## What the task requires
Start with the first line of the data and end with the line that holds "The predicted pose"; write out each one exactly.

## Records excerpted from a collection
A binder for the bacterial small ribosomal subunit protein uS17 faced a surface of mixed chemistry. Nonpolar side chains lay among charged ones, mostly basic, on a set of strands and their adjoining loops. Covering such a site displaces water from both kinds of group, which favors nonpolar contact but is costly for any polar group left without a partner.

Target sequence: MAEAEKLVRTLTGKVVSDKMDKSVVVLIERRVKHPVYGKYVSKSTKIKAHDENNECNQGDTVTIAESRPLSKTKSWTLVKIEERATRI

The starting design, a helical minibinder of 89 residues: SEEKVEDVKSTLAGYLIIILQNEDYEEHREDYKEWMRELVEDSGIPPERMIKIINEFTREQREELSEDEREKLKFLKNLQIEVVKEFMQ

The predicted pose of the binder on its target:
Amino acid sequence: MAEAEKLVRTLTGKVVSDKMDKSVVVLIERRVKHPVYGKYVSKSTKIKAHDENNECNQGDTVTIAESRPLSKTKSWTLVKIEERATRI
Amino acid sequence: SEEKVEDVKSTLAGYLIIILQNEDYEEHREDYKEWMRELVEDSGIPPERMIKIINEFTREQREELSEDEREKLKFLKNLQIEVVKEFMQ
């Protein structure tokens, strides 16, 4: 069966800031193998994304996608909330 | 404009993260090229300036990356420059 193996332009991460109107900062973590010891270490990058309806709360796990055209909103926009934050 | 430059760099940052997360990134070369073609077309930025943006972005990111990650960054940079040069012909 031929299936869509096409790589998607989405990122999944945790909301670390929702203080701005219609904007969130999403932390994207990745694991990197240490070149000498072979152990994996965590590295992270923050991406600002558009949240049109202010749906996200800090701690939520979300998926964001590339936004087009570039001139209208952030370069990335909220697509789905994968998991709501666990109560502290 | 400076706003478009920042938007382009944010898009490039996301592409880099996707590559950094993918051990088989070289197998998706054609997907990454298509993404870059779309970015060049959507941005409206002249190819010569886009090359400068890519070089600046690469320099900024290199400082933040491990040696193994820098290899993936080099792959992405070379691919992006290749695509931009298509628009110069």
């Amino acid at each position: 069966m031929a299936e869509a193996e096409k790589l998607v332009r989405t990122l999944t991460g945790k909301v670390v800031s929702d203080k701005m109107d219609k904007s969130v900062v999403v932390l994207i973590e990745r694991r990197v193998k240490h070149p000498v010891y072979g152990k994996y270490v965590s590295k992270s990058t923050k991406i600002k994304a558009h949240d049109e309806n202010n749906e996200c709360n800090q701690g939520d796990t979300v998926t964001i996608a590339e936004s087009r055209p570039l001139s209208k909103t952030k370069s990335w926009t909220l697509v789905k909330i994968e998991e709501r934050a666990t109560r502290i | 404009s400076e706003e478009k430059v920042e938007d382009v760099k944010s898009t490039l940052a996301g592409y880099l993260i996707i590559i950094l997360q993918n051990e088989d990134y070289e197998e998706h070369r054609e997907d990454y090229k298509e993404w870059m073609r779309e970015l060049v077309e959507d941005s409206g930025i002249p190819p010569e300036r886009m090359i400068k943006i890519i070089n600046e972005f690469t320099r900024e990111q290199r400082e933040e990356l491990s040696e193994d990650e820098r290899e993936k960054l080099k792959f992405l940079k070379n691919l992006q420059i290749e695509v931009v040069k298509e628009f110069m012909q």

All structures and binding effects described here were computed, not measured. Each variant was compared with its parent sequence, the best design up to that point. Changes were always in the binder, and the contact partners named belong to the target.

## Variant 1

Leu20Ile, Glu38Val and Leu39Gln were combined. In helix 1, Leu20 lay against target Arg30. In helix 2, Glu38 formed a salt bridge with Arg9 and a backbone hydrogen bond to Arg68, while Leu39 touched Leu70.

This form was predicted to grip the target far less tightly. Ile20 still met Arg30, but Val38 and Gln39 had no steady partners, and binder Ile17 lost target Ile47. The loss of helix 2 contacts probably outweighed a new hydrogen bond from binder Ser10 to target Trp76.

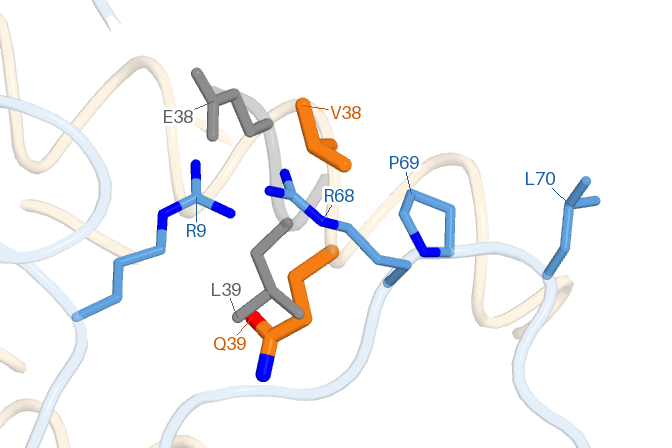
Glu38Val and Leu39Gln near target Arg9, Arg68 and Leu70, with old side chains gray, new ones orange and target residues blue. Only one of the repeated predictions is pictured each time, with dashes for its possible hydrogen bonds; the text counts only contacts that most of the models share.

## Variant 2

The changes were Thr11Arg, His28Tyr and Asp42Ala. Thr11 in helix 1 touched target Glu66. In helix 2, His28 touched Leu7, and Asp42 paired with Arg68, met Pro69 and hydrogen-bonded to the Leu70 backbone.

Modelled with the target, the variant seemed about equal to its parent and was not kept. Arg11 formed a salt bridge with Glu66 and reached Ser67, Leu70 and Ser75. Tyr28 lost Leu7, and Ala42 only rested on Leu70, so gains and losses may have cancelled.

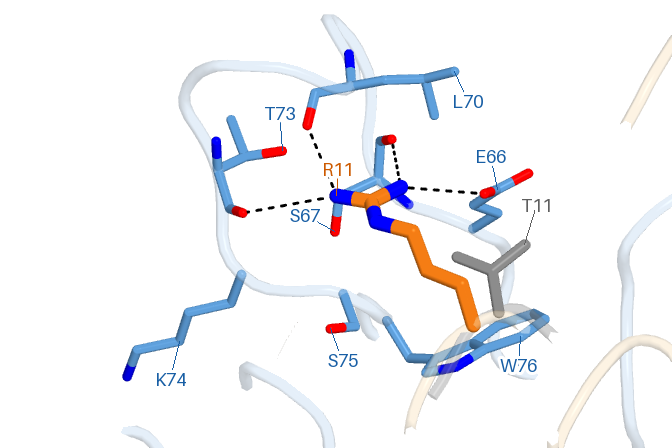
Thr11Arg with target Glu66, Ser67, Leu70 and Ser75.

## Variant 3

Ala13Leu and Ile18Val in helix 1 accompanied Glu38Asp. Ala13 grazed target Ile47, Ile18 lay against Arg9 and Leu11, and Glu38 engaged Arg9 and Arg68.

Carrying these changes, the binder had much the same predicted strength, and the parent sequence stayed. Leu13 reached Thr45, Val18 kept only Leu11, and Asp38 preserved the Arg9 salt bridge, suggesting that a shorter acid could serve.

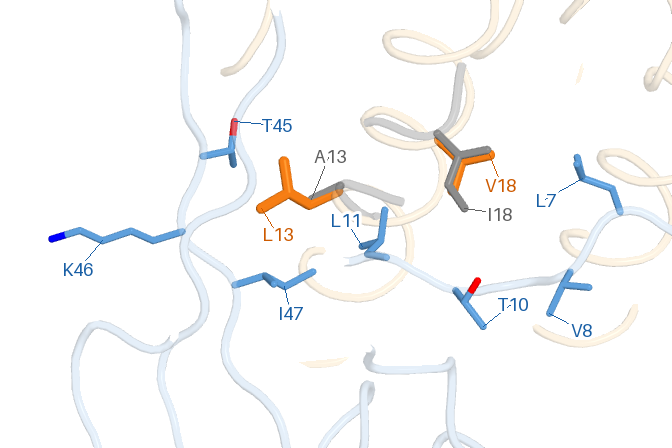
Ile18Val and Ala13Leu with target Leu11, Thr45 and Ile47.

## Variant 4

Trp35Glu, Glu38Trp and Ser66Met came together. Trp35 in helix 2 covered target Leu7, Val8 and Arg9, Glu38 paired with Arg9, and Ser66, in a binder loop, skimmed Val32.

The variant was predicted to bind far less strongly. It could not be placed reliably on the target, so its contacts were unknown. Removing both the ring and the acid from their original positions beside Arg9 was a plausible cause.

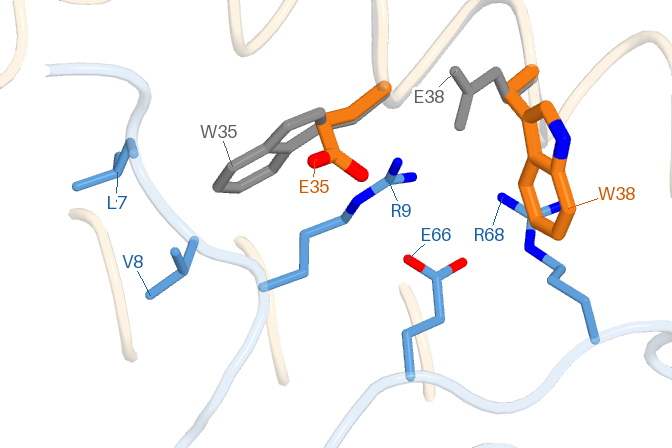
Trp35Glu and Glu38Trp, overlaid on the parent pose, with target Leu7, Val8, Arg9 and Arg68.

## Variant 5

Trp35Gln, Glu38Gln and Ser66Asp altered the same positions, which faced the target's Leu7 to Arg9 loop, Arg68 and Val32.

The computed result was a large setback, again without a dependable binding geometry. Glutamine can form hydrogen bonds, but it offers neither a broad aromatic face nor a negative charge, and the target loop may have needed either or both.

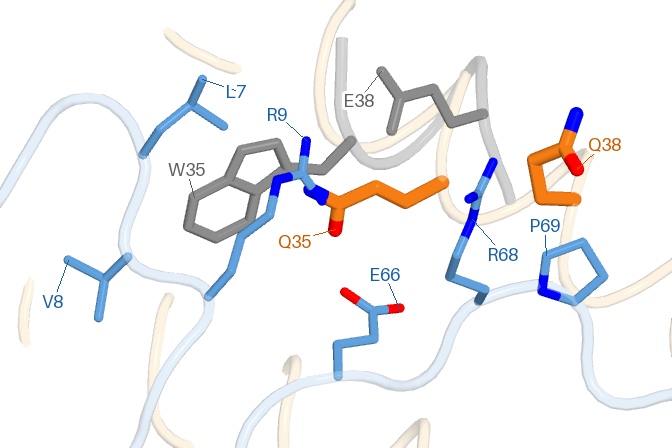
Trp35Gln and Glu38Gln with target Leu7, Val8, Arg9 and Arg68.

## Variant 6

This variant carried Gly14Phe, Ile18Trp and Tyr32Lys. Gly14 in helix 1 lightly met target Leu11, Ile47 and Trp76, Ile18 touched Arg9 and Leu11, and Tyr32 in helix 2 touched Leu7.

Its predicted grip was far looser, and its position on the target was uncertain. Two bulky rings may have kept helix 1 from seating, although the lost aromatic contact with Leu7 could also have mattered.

## Output for this exercise
A binder for the bacterial small ribosomal subunit protein uS17 faced a surface of mixed chemistry. Nonpolar side chains lay among charged ones, mostly basic, on a set of strands and their adjoining loops. Covering such a site displaces water from both kinds of group, which favors nonpolar contact but is costly for any polar group left without a partner.

Target sequence: MAEAEKLVRTLTGKVVSDKMDKSVVVLIERRVKHPVYGKYVSKSTKIKAHDENNECNQGDTVTIAESRPLSKTKSWTLVKIEERATRI

The starting design, a helical minibinder of 89 residues: SEEKVEDVKSTLAGYLIIILQNEDYEEHREDYKEWMRELVEDSGIPPERMIKIINEFTREQREELSEDEREKLKFLKNLQIEVVKEFMQ

The predicted pose of the binder on its target:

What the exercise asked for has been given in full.